在那遥远的太古时代,不愿受始天界支配的诸界起兵反抗,引发了延绵数千载的大战……
那是一场尸横遍野,血流成河的战争。由于历时太久,死亡的尸体足以填充数个星系,万物生机灭绝,宇宙为此沉寂了千万年。
到最后,始天界开始分成了两派,为是否继续战下去而起了分岐……
所有的往事都已化为风尘,无法再得知了。劫后余生的神族们,为了防止后人倚仗着强大的法力,犯下了与自己相同的错误,便在天界与万界的边缘立下了禁忌。
‘未得帝准,妄自出入,禁宫门开,五雷轰顶!’
新一代的始天界的人们不再会知道他们远古之前的荣光。他们所能知道的,就是他们只能站在中立之场,平衡宇宙的兴衰,以及……不得插手万界之事。
魔界一直是始天界的心腹大患。那一场圣战,便是由魔界引起的。所以,为了保护自身,让始天界无法寻仇,当魔界再次立界时,所选之地便在最后一场大战的中心点。
太过激烈的战争,太过激烈的怨念,这片大地上遗留下的各种法术灵力一直在相互冲击,无法消失。令四野尽成荒芜之地,那是任何神通法术都无法使用地方,成了魔界的天然的护障,
因此,魔界是万界中始天界唯一无法自由出入的地带。
举起晶莹透明,隐现五彩,不知是何质地形成的长剑,随手打飞一只不知死活的低级魔物后,对着四野茫茫的黄沙,怜夕几乎要尖叫地道:“为何没人告诉我到魔界要走这么荒凉的地方哪!从离开光之道后,已经走了三天了。玄大叔,玄长老,我们到底还要走多久呢?”

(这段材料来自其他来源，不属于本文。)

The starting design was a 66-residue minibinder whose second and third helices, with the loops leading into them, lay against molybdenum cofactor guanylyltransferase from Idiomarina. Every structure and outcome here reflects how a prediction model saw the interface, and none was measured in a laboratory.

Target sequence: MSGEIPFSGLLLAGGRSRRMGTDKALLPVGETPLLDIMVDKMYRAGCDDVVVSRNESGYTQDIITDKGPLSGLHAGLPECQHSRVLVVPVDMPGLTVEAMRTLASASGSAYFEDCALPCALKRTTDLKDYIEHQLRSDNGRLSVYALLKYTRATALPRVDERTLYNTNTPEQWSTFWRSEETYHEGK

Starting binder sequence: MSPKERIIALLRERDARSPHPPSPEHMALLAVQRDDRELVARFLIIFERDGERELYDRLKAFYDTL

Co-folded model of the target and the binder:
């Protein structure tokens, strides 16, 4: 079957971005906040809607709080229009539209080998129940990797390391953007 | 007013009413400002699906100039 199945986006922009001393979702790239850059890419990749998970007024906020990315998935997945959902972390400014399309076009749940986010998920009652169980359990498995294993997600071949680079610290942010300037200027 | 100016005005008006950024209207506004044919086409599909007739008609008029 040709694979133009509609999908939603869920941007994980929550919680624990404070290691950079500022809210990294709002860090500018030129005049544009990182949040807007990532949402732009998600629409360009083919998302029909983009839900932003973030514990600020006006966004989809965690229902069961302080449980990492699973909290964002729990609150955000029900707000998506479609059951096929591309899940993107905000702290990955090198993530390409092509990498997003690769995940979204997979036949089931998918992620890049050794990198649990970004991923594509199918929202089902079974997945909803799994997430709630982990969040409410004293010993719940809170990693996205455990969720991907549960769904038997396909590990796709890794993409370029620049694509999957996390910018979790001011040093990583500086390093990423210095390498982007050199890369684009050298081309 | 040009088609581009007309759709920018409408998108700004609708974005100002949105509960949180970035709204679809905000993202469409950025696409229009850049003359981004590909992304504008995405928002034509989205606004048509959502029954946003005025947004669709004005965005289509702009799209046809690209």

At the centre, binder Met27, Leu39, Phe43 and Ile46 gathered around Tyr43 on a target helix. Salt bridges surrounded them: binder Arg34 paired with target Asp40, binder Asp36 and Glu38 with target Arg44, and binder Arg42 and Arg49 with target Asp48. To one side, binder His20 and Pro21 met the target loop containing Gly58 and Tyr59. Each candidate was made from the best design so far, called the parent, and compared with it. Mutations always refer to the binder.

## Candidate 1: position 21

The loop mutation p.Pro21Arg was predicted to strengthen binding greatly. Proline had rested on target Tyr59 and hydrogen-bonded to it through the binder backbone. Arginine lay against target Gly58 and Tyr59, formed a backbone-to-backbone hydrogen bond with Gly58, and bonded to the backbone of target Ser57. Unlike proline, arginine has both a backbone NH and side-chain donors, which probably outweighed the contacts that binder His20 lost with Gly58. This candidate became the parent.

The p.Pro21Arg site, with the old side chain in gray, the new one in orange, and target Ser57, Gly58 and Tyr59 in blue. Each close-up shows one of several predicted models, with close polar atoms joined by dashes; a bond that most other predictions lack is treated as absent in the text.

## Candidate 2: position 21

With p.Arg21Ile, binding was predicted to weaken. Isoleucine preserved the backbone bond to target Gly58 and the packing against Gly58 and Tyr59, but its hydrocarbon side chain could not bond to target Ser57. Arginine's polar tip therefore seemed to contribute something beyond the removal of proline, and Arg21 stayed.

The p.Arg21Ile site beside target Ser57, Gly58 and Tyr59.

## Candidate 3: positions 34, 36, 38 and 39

苦着脸,玄道:“怜夕乖乖啊,别叫我大叔了,叫我哥哥可好吗?”
瞪起眼,怜夕咬牙切齿道:“你有精神跟我抗议这么多遍,怎么不好好回答我一遍?!”
干咳着,玄左右顾盼,道:“呀,果真不愧是古战场啊,你瞧,这条长隙分明是上古神器虚空破留下的痕迹,而这个坑……”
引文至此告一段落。